Dave Bulfin

Personal information
- Native name: Daithí Bulfin (Irish)
- Born: 1980 (age 45–46) Mungret, County Limerick, Ireland
- Occupation: Primary school teacher

Sport
- Sport: Hurling
- Position: Goalkeeper

Club
- Years: Club
- Mungret/St. Paul's

Club titles
- Limerick titles: 0

Inter-county*
- Years: County / Apps (scores)
- 2003/04, 2007/09: Limerick / 0 (0-00)

Inter-county titles
- Munster titles: 0
- All-Irelands: 0
- NHL: 3
- All Stars: 0
- *Inter County team apps and scores correct as of 15:01, 4 November 2012.

= Dave Bulfin =

Irish hurler

Dave Bulfin (born 1980) is an Irish hurler who played as a goalkeeper for the Limerick senior team.

Bulfin joined the team during the 2003 National League and was second choice goalkeeper until he left the panel after the 2009 championship. He enjoyed little success in the senior grade and was an unused substitute in Limerick's All-Ireland final defeat in 2007. Bulfin started two games during the 2008 National Hirling League and impressed during defeats away to Tipperary and home to Galway. He received praise for both performances from both local and national media. He made spectacular saves on both games and Limerick would have been defeated by a lot more only for him

At club level Bulfin plays with Mungret/St.

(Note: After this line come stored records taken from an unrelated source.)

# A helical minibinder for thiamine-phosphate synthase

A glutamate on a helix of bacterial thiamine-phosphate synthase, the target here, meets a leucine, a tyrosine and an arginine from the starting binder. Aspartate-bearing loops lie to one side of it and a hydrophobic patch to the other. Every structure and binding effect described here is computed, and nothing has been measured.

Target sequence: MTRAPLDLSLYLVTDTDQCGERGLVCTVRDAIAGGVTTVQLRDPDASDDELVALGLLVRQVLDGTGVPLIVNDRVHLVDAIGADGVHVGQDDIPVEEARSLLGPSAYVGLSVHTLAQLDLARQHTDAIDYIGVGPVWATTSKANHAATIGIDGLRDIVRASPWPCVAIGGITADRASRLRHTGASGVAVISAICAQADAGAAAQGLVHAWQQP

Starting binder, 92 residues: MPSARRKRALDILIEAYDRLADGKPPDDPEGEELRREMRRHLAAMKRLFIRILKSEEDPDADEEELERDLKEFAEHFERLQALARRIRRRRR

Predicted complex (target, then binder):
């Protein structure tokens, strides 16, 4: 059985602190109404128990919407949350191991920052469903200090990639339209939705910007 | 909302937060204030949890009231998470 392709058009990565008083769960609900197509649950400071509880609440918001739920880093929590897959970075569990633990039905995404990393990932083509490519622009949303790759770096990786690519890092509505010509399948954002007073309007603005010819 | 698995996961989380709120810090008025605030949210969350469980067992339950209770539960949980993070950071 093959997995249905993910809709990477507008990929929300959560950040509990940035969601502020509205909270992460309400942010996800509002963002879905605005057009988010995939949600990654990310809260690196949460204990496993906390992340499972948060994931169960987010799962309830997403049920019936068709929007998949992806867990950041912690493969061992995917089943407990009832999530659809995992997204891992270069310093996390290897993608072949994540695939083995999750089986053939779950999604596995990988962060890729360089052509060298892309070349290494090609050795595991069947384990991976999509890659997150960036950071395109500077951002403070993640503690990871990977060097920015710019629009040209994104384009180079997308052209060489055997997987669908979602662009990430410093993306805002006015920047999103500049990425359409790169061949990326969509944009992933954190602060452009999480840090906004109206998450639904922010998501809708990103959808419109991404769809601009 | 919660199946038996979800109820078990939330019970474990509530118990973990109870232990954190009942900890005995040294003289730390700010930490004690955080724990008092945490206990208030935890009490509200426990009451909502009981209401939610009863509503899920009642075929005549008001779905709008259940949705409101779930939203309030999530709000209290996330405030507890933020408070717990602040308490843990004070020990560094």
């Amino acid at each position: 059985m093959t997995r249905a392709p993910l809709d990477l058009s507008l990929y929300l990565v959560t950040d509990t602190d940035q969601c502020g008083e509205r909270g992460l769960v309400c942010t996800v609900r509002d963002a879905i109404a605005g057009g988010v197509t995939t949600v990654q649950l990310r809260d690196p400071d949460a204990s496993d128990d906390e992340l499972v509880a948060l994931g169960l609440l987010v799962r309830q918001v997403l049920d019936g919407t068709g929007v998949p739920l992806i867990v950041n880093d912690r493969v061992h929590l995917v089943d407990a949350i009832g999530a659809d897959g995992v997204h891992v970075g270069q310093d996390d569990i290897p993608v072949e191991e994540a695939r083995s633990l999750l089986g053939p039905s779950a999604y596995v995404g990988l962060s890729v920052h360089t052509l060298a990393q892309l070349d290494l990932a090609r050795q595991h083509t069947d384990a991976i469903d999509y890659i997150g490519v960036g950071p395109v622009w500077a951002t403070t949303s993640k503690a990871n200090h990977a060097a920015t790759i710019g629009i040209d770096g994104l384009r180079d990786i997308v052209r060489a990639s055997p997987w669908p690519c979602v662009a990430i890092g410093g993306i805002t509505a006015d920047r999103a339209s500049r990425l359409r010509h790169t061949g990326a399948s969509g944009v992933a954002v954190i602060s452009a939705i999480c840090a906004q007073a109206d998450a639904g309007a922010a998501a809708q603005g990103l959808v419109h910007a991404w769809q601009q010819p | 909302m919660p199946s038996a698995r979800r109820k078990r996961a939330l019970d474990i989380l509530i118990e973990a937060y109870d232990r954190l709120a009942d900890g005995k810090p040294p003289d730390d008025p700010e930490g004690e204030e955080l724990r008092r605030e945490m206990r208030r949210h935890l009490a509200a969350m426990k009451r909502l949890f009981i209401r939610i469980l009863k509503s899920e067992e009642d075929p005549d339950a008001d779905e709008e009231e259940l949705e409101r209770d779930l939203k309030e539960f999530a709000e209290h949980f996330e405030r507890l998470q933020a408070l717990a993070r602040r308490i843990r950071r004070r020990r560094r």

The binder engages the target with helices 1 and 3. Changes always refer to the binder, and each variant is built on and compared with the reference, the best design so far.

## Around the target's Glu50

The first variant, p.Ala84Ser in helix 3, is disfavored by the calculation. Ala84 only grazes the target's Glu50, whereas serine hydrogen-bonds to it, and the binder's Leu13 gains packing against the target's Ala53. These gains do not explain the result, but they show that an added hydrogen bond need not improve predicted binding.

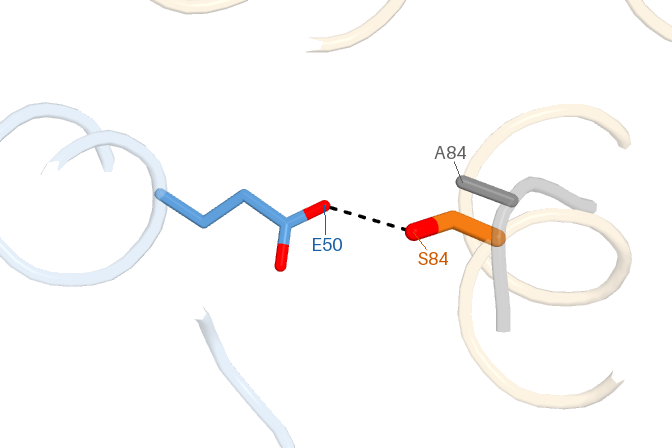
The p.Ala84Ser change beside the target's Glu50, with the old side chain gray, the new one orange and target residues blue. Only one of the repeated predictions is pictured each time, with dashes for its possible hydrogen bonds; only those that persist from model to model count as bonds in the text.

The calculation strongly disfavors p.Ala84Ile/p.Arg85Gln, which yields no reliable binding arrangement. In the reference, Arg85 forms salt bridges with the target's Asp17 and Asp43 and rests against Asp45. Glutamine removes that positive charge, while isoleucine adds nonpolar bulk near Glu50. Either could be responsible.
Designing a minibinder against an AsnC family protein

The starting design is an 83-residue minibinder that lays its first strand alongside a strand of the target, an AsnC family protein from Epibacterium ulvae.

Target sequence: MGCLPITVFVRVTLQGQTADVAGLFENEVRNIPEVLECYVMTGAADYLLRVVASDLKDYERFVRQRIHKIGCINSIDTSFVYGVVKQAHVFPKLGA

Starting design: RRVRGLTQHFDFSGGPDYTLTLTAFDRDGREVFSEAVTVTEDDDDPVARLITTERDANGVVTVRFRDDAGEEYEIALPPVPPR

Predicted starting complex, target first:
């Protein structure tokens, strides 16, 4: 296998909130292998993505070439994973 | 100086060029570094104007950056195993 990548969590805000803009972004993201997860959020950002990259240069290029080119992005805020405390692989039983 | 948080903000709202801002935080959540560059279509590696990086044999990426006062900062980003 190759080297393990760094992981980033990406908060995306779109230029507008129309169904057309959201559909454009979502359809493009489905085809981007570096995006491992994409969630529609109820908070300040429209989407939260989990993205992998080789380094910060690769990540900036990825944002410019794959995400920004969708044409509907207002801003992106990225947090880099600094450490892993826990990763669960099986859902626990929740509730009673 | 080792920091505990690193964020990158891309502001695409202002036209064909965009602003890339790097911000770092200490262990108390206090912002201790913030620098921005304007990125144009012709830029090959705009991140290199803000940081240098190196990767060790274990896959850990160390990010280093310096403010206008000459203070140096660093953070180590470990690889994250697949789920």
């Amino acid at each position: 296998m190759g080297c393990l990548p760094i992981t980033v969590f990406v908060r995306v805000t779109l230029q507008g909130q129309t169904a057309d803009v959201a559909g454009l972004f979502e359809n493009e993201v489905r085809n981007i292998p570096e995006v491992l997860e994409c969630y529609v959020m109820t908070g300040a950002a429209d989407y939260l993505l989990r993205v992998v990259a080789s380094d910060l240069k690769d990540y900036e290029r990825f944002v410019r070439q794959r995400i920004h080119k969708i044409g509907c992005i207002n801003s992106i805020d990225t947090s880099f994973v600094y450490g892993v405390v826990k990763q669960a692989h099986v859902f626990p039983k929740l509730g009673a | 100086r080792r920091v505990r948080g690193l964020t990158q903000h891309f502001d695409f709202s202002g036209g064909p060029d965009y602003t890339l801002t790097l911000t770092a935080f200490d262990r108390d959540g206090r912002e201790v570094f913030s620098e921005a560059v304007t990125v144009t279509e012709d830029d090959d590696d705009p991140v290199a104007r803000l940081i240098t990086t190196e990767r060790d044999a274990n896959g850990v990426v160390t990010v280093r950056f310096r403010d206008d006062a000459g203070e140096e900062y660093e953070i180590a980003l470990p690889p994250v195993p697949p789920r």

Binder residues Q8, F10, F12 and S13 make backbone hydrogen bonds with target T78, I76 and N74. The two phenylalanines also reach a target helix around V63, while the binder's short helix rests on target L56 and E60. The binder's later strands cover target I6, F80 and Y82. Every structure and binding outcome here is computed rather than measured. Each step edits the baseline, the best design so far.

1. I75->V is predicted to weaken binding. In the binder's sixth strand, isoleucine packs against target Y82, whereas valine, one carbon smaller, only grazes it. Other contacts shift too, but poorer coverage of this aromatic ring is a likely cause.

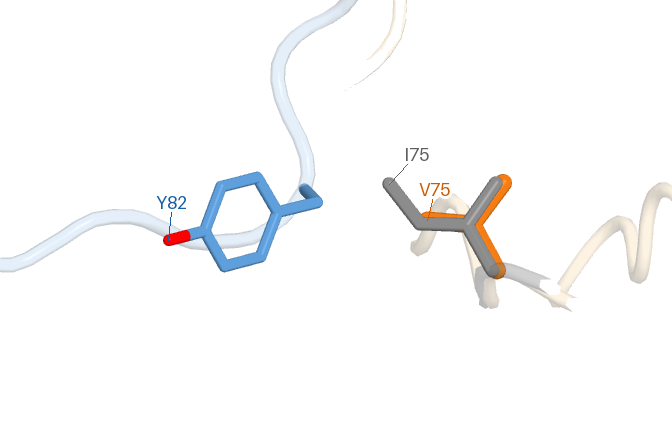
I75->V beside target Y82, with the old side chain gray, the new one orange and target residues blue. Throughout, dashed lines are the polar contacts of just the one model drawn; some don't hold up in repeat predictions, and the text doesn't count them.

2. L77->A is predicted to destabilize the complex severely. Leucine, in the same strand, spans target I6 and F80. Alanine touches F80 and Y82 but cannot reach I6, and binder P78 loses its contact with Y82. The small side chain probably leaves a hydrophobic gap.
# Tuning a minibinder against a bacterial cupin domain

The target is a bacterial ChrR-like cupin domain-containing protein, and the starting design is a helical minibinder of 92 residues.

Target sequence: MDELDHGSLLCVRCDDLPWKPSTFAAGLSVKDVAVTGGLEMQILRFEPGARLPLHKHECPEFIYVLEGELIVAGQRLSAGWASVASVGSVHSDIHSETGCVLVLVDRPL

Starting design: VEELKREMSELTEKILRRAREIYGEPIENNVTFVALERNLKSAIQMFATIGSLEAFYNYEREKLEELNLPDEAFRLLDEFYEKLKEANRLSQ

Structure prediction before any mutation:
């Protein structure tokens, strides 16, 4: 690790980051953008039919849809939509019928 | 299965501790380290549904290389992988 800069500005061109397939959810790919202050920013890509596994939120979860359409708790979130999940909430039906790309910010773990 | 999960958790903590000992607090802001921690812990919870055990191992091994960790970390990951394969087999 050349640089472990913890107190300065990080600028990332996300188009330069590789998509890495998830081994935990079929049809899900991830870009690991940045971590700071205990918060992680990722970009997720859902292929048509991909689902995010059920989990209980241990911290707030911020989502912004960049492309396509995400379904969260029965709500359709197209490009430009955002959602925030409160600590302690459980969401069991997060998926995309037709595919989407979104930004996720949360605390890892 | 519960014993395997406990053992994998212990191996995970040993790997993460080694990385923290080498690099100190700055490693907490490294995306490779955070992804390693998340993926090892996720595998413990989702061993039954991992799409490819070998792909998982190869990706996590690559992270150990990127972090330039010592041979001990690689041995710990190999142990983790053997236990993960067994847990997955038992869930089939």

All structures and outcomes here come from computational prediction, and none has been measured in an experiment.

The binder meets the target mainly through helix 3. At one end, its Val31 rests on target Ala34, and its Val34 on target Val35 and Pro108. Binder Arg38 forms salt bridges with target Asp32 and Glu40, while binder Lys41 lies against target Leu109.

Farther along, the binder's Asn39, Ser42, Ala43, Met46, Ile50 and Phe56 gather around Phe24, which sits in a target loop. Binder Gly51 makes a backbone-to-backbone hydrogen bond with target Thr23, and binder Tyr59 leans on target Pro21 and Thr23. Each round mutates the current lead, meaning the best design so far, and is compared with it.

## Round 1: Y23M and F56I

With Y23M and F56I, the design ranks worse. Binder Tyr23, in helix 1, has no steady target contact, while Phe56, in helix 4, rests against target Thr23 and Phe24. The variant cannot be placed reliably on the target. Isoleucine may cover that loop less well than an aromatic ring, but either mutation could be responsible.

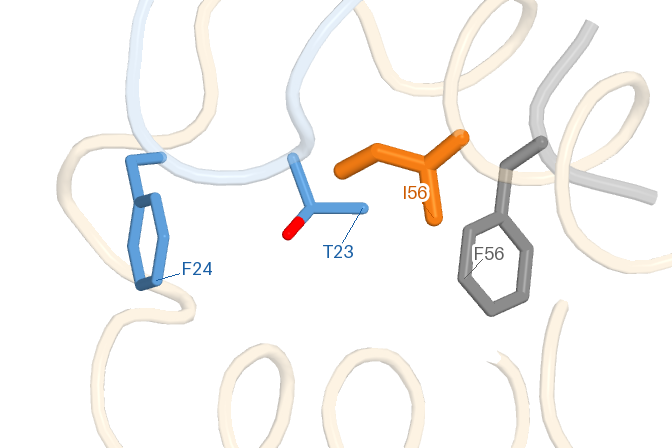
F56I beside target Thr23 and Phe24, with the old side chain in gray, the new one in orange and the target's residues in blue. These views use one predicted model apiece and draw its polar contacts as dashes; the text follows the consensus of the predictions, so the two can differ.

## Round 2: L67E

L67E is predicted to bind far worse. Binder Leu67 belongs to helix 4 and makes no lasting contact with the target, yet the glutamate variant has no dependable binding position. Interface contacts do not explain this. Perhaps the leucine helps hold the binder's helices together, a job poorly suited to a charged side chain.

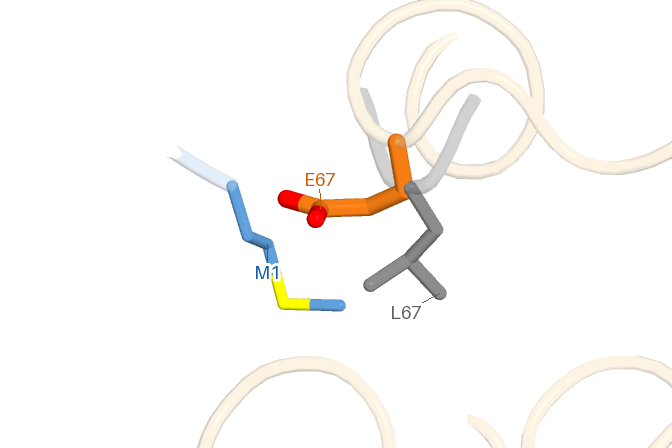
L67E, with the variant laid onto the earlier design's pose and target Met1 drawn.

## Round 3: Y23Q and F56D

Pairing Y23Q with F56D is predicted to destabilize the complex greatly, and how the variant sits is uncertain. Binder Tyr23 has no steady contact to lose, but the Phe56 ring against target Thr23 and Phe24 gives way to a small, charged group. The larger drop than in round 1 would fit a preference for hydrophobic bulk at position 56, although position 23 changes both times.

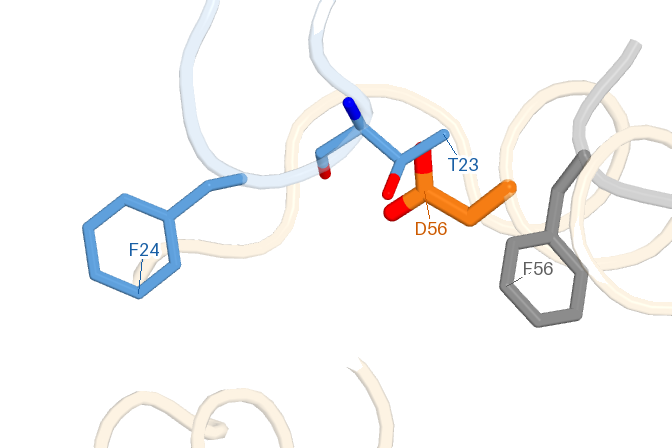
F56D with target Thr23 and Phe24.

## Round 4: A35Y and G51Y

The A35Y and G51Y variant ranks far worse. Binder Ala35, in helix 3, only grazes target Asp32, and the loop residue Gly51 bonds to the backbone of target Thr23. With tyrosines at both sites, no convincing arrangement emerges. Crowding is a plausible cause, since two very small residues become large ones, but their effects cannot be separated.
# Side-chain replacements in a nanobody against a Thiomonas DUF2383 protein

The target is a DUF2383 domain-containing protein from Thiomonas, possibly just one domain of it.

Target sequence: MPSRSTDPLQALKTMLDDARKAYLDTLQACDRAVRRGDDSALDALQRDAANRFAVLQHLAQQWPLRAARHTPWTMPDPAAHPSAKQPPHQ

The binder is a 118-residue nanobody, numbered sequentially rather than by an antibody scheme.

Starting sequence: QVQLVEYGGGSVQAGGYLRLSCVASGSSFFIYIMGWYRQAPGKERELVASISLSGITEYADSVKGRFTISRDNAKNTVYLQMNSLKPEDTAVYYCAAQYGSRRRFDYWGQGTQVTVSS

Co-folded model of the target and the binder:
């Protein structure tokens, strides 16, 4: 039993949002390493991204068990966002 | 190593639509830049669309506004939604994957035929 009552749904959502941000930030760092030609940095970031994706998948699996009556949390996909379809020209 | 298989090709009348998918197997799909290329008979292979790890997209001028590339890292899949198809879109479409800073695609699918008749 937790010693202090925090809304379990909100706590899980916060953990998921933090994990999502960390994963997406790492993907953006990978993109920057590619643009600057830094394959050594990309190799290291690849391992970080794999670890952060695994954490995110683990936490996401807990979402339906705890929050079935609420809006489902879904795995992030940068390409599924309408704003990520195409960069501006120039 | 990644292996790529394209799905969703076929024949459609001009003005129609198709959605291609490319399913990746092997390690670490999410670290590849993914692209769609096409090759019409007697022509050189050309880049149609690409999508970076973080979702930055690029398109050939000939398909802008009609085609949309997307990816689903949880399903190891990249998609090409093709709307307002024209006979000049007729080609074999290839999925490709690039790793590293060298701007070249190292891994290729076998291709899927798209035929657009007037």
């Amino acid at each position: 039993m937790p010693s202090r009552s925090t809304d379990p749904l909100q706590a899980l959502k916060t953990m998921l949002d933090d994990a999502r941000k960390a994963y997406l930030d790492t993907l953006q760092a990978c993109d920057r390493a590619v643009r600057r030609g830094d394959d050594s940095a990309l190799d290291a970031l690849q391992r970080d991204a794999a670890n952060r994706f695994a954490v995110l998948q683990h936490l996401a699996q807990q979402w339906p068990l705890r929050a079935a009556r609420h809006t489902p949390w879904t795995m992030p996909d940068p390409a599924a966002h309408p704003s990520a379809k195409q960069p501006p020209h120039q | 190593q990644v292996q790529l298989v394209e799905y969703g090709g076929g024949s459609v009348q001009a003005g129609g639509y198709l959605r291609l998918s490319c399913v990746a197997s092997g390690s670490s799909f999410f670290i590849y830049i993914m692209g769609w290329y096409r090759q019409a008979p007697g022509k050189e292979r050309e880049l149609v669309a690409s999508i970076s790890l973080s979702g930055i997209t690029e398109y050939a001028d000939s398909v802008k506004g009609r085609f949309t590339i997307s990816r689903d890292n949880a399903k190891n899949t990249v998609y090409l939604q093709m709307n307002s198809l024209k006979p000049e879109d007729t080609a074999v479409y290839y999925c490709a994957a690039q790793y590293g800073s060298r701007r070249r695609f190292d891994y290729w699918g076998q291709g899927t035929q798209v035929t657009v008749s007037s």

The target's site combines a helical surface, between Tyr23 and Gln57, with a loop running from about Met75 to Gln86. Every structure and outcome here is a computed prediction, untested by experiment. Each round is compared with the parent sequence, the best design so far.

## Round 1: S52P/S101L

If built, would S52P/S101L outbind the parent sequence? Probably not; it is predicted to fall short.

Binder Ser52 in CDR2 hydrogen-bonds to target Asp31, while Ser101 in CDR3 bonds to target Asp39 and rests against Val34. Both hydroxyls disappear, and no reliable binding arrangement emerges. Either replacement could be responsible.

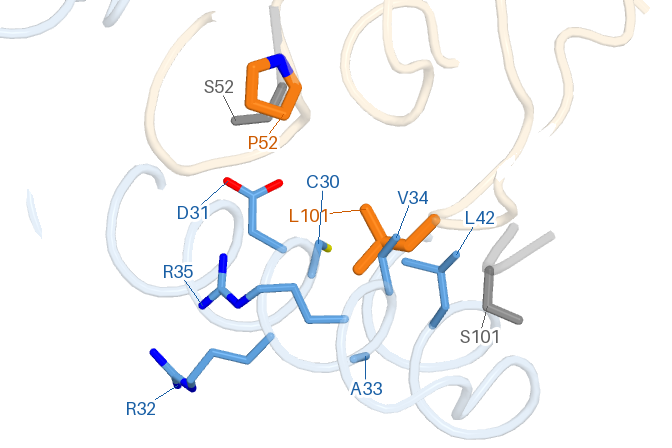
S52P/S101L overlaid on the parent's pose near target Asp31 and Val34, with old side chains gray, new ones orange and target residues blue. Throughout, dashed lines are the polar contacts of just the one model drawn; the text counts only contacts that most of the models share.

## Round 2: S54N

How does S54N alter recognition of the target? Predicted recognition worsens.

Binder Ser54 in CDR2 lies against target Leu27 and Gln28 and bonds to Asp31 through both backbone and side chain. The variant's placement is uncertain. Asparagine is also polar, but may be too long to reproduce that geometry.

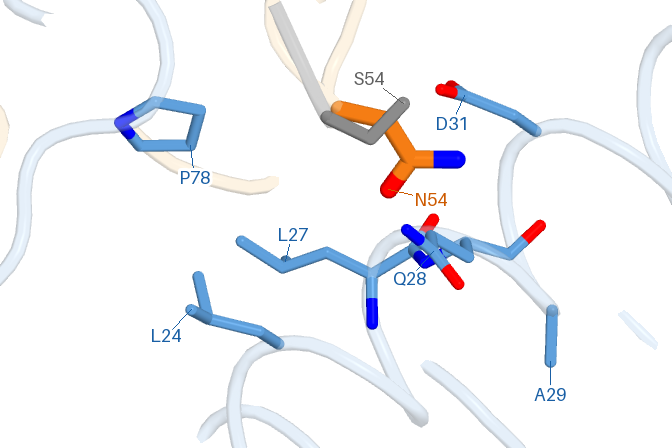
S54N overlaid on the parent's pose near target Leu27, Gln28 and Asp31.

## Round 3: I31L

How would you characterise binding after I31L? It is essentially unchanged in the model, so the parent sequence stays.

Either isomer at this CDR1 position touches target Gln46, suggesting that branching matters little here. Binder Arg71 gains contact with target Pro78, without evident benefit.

Paul's.

==Playing career==

===Club===

Bulfin plays his club hurling with Mungret and has had a steady career helping his team in 16 championships and winning the Limerick County Junior title in 2006 when defeating Askeaton in the final. He retired from club hurling in 2013 citing a lack of motivation as his reason for packing it in.

===Inter-county===

Bulfin made his senior debut for Limerick in a National Hurling League game against Dublin in 2003. It was the only game he played during that campaign, however, he was subsequently included on Limerick's championship panel.

Bulfin was the sub goalkeeper for Limerick during their 2-19 to 1-15 defeat by Kilkenny in the 2007 All-Ireland final.